Task item =>
Copy the first line of the material below and every later line through the line containing "Target sequence (residues", without any other output.

::: Data :::

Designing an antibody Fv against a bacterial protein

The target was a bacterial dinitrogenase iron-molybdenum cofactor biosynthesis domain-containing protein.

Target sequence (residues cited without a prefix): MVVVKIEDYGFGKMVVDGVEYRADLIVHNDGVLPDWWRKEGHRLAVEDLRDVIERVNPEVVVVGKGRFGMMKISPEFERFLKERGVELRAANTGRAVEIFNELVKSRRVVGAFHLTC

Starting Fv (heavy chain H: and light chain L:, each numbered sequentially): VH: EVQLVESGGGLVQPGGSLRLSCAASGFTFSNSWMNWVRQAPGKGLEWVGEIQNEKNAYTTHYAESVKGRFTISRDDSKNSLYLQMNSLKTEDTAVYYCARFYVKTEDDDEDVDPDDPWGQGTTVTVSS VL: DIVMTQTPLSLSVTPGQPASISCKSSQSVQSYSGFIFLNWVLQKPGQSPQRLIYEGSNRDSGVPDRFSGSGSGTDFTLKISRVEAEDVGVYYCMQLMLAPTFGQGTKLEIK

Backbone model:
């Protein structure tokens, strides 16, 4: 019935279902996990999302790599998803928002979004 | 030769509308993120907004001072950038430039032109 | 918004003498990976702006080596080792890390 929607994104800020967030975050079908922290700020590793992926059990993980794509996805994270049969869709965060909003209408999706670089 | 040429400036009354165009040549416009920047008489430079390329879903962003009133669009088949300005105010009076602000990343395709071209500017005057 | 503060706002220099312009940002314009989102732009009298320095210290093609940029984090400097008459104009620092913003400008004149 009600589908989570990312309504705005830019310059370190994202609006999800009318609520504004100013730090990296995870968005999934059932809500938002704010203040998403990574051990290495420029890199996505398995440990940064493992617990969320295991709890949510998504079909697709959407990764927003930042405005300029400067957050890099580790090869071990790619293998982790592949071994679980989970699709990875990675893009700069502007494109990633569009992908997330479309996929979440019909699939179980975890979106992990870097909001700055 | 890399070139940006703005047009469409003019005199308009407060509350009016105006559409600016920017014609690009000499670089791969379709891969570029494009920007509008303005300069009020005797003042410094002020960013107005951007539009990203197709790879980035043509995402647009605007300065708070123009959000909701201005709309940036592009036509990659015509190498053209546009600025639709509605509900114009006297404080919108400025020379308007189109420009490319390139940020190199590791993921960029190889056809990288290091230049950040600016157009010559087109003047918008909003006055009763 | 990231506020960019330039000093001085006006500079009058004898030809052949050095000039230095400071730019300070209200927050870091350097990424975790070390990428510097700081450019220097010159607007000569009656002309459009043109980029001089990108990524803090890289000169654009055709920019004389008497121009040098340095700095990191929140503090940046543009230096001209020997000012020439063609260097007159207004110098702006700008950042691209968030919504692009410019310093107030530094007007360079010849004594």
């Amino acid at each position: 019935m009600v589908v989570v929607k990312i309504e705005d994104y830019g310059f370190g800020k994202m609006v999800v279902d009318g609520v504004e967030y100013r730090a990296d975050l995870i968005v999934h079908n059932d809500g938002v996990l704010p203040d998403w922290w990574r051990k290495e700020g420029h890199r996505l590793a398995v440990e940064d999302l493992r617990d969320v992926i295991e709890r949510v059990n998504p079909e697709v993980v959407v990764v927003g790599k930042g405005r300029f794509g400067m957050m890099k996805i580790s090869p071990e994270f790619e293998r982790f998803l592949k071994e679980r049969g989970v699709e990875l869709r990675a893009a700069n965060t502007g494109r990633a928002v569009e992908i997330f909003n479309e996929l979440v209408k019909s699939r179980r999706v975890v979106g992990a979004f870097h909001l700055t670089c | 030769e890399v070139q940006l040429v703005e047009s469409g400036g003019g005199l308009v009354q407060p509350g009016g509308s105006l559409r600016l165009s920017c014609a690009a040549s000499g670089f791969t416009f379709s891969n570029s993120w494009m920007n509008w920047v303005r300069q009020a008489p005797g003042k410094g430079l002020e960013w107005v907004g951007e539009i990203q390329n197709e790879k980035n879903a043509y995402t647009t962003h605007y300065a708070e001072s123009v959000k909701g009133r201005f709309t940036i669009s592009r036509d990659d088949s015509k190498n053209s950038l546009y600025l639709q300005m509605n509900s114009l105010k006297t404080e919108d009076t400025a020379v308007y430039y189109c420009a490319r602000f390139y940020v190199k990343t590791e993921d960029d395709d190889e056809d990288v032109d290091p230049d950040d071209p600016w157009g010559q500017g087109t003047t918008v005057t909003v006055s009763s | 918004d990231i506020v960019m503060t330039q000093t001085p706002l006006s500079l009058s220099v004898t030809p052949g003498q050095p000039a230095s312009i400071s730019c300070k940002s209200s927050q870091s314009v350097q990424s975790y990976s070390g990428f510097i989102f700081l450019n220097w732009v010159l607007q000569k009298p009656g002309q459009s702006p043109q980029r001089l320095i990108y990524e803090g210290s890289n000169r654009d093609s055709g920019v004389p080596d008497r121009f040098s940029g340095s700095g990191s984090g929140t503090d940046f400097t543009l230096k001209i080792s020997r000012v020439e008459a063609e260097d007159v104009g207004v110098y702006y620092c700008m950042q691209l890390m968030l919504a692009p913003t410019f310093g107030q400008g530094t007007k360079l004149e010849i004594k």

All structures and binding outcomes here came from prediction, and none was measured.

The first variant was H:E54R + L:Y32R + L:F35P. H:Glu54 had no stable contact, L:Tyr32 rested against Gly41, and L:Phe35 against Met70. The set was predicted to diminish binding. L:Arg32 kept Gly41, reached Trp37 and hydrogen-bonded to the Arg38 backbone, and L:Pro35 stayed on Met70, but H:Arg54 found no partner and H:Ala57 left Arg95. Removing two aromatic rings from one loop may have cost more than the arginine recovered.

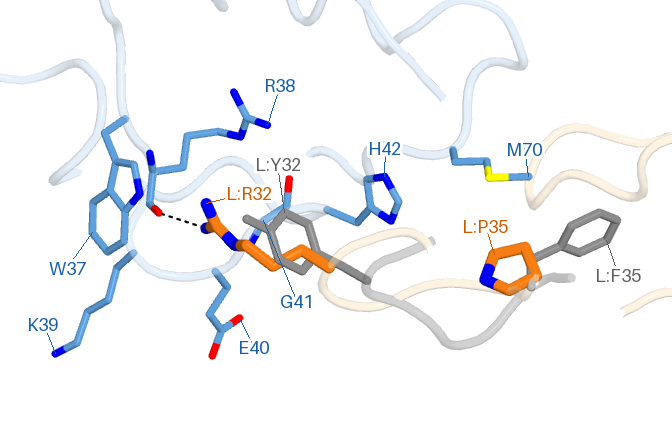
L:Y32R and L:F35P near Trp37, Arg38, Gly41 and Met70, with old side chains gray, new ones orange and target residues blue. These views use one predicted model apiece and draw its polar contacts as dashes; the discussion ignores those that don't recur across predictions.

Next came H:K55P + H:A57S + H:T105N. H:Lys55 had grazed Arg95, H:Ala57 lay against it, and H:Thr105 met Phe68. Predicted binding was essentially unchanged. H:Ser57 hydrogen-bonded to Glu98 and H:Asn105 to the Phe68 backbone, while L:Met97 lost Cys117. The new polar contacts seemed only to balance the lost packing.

:::

Answer to this problem =>
Designing an antibody Fv against a bacterial protein

The target was a bacterial dinitrogenase iron-molybdenum cofactor biosynthesis domain-containing protein.

Target sequence (residues cited without a prefix): MVVVKIEDYGFGKMVVDGVEYRADLIVHNDGVLPDWWRKEGHRLAVEDLRDVIERVNPEVVVVGKGRFGMMKISPEFERFLKERGVELRAANTGRAVEIFNELVKSRRVVGAFHLTC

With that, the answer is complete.